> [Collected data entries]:

Segment Open

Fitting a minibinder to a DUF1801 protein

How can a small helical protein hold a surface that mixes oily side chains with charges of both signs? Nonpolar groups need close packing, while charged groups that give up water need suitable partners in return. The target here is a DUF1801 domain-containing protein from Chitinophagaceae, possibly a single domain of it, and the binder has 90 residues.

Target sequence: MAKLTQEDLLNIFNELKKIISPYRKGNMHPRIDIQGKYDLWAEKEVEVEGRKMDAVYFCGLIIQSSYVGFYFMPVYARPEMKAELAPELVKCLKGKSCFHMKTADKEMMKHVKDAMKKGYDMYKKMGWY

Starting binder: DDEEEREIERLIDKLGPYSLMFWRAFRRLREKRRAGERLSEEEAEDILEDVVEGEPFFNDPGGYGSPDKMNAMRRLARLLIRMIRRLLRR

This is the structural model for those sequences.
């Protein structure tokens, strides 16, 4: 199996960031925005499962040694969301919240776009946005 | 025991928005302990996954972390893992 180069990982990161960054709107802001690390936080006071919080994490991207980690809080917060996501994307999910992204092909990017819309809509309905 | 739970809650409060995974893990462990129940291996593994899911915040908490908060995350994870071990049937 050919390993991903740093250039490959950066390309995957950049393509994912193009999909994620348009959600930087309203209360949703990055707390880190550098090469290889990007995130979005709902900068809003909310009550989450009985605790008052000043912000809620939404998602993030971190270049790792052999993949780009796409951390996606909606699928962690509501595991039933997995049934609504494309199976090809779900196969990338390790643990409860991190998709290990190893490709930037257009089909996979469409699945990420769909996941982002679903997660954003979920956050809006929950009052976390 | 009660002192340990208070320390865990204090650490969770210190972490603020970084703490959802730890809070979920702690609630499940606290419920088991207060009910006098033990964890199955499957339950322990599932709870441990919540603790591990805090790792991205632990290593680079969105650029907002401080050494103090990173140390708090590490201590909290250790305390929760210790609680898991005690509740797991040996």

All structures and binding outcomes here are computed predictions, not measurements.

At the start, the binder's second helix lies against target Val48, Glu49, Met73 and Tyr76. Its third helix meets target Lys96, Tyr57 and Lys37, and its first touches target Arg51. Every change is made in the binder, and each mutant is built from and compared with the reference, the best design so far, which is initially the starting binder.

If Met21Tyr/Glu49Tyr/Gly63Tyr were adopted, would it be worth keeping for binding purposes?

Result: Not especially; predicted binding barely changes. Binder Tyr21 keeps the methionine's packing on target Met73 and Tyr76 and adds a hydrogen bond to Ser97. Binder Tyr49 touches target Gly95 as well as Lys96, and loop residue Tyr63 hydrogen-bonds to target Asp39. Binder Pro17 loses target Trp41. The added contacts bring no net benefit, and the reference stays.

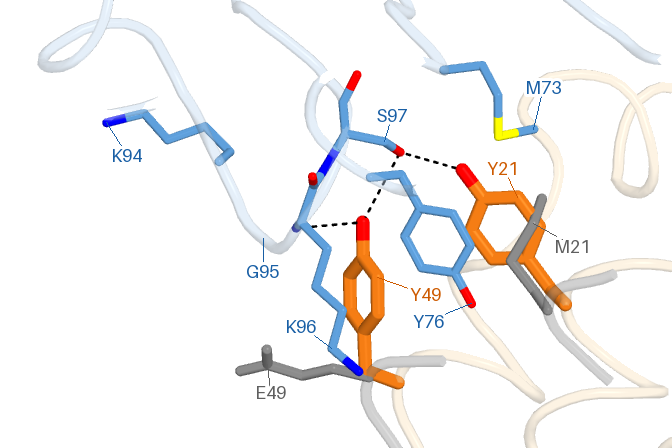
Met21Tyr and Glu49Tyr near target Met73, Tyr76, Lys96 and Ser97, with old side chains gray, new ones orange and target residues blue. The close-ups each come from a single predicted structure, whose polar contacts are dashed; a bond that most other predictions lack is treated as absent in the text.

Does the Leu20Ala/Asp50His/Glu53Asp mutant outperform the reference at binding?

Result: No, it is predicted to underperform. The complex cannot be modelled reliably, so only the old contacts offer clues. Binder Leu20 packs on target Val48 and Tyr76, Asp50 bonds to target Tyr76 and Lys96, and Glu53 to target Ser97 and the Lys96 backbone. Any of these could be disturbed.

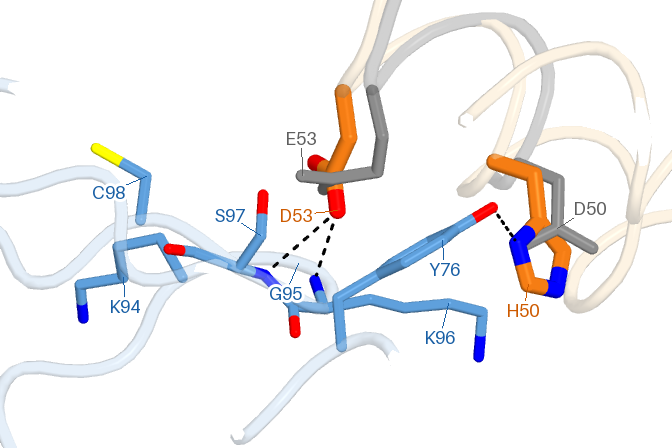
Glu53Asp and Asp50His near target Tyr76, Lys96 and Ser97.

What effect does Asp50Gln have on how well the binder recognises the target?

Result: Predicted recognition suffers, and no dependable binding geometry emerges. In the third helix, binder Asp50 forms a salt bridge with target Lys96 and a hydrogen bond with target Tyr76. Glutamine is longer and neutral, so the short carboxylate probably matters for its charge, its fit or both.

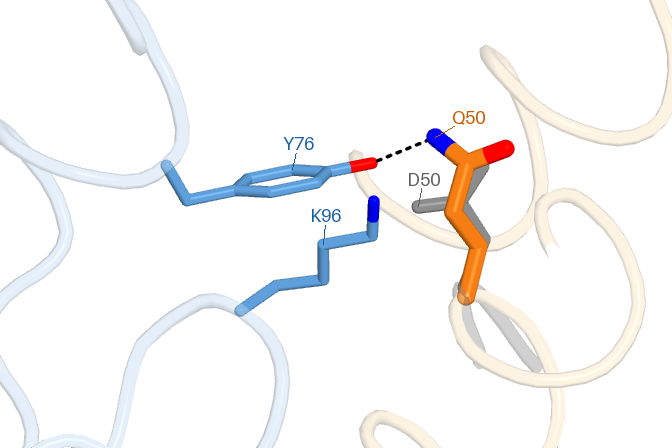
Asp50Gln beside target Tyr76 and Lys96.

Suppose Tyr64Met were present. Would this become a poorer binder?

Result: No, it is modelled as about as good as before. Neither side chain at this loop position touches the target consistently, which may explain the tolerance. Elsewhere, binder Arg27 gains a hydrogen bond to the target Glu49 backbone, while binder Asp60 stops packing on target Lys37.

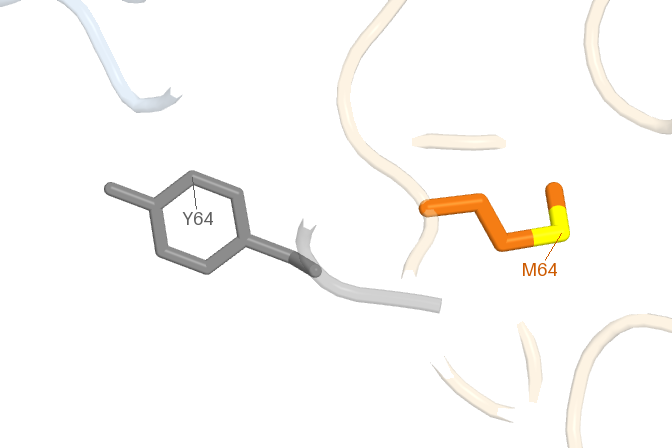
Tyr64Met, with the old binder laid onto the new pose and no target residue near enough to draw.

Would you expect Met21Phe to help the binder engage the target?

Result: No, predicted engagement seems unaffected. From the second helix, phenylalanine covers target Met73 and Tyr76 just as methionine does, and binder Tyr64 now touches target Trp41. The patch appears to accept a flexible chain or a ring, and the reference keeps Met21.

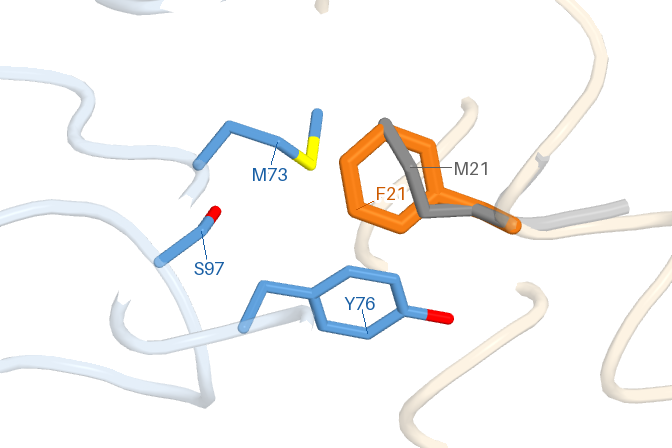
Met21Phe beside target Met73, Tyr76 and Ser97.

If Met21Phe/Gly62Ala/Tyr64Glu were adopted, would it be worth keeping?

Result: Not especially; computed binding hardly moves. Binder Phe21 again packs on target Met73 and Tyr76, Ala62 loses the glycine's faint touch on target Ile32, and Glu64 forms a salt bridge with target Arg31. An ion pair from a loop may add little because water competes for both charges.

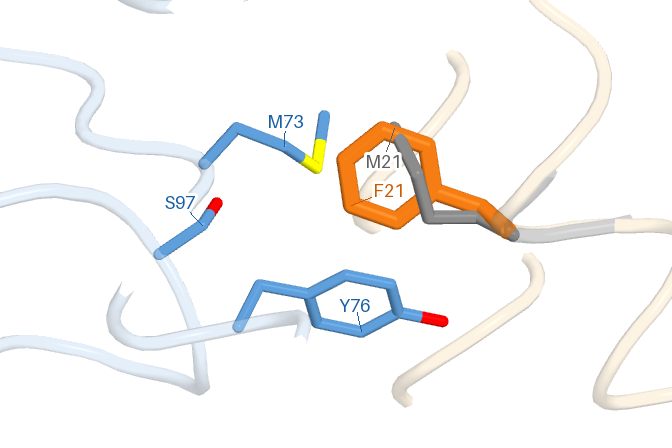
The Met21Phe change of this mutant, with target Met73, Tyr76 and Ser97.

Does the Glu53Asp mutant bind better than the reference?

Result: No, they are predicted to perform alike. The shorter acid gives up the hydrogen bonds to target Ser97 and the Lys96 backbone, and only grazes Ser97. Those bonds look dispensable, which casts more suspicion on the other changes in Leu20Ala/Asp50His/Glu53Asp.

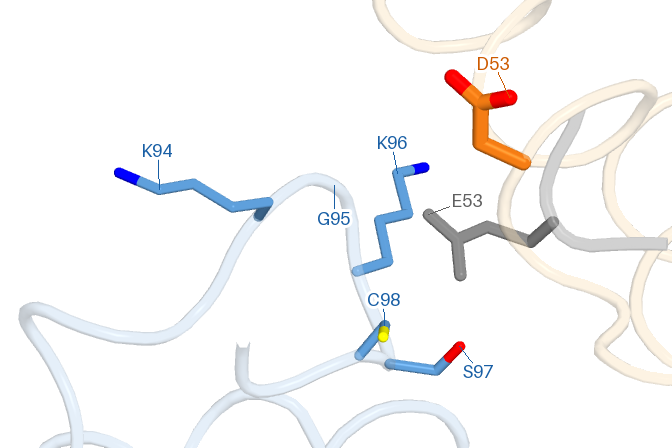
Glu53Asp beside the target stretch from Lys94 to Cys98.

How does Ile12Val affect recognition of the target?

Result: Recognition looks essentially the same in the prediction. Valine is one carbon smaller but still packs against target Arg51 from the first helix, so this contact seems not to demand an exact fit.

Segment Closed

> [TASK DIRECTIONS]:
From the records above, give again exactly the lines running from the line with "All structures and" to the line with "If Met21Tyr/Glu49Tyr/Gly63Tyr were", inclusive.

> [REPLY]:
All structures and binding outcomes here are computed predictions, not measurements.

At the start, the binder's second helix lies against target Val48, Glu49, Met73 and Tyr76. Its third helix meets target Lys96, Tyr57 and Lys37, and its first touches target Arg51. Every change is made in the binder, and each mutant is built from and compared with the reference, the best design so far, which is initially the starting binder.

If Met21Tyr/Glu49Tyr/Gly63Tyr were adopted, would it be worth keeping for binding purposes?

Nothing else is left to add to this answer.